Activity:
Return each line below holding the string "first".

Stored data:
========================================

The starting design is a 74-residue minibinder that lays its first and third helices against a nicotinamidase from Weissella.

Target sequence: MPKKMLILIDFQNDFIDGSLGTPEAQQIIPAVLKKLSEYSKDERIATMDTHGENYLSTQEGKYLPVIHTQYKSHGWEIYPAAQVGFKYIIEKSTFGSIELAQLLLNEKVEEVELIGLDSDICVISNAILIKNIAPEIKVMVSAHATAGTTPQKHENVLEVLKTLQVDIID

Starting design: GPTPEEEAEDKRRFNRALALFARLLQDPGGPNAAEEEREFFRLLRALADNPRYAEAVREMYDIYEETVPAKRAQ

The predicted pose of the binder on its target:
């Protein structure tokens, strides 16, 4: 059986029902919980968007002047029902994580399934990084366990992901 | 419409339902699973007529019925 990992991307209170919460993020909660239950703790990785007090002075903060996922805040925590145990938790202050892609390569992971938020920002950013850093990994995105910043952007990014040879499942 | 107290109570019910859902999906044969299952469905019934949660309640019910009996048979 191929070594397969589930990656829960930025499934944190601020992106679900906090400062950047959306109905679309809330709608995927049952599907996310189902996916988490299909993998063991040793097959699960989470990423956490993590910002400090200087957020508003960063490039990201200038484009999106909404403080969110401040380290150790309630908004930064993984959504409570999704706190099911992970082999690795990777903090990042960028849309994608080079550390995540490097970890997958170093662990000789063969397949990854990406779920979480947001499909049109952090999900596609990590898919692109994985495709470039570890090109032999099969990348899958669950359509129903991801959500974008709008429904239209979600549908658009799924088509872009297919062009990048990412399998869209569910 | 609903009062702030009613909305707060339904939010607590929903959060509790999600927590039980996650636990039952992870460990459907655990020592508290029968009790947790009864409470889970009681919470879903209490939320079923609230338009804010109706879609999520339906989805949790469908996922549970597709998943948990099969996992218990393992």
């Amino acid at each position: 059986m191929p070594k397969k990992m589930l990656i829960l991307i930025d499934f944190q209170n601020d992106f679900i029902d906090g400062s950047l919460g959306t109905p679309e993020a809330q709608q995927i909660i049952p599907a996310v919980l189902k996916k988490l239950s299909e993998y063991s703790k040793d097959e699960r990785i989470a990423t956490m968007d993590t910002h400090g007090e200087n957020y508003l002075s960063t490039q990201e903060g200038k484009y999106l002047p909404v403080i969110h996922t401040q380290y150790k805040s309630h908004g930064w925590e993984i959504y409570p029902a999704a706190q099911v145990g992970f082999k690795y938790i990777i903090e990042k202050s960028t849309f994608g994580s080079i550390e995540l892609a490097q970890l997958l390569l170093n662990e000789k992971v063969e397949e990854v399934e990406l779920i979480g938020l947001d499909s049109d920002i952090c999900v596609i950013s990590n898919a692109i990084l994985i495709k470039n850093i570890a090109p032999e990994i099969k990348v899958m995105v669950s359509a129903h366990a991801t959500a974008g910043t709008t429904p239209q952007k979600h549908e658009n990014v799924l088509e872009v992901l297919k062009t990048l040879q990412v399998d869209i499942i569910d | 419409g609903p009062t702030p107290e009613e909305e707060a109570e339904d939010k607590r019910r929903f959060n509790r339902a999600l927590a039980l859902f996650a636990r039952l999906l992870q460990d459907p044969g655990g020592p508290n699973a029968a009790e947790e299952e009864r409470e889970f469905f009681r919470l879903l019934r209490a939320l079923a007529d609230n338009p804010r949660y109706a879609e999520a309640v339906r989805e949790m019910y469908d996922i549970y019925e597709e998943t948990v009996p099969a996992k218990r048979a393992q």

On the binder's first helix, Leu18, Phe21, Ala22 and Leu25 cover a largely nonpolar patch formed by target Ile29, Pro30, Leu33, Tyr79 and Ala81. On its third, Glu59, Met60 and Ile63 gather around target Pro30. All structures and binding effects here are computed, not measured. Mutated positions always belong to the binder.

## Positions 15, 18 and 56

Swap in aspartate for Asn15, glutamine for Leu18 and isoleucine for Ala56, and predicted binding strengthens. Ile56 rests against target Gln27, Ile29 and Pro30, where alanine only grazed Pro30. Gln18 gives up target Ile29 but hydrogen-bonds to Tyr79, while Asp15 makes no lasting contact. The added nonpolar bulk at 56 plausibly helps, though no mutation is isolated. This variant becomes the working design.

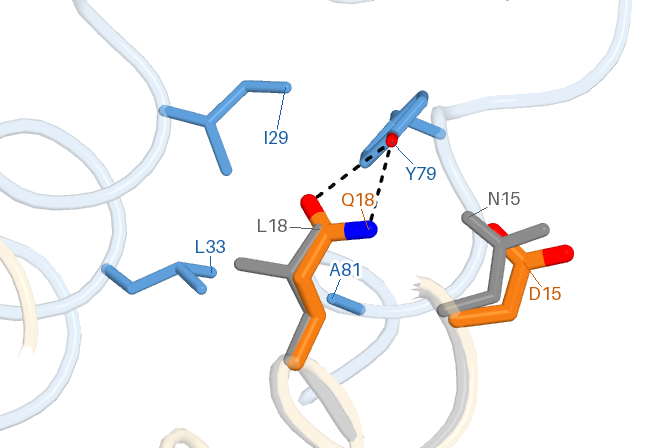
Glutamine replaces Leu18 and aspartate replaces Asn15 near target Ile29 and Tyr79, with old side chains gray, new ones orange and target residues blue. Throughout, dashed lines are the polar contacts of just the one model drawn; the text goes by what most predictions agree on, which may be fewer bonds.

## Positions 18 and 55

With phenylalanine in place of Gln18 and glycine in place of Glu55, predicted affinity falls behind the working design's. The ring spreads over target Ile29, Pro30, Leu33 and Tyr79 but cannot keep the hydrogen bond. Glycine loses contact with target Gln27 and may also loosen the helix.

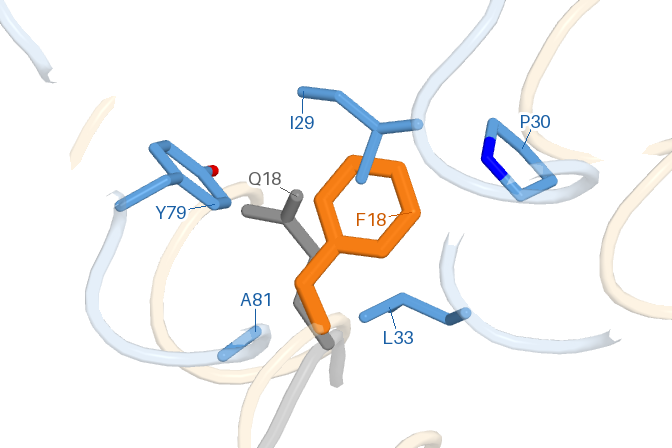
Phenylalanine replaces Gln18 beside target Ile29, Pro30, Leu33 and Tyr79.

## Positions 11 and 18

========================================

Response:
The starting design is a 74-residue minibinder that lays its first and third helices against a nicotinamidase from Weissella.
On the binder's first helix, Leu18, Phe21, Ala22 and Leu25 cover a largely nonpolar patch formed by target Ile29, Pro30, Leu33, Tyr79 and Ala81. On its third, Glu59, Met60 and Ile63 gather around target Pro30. All structures and binding effects here are computed, not measured. Mutated positions always belong to the binder.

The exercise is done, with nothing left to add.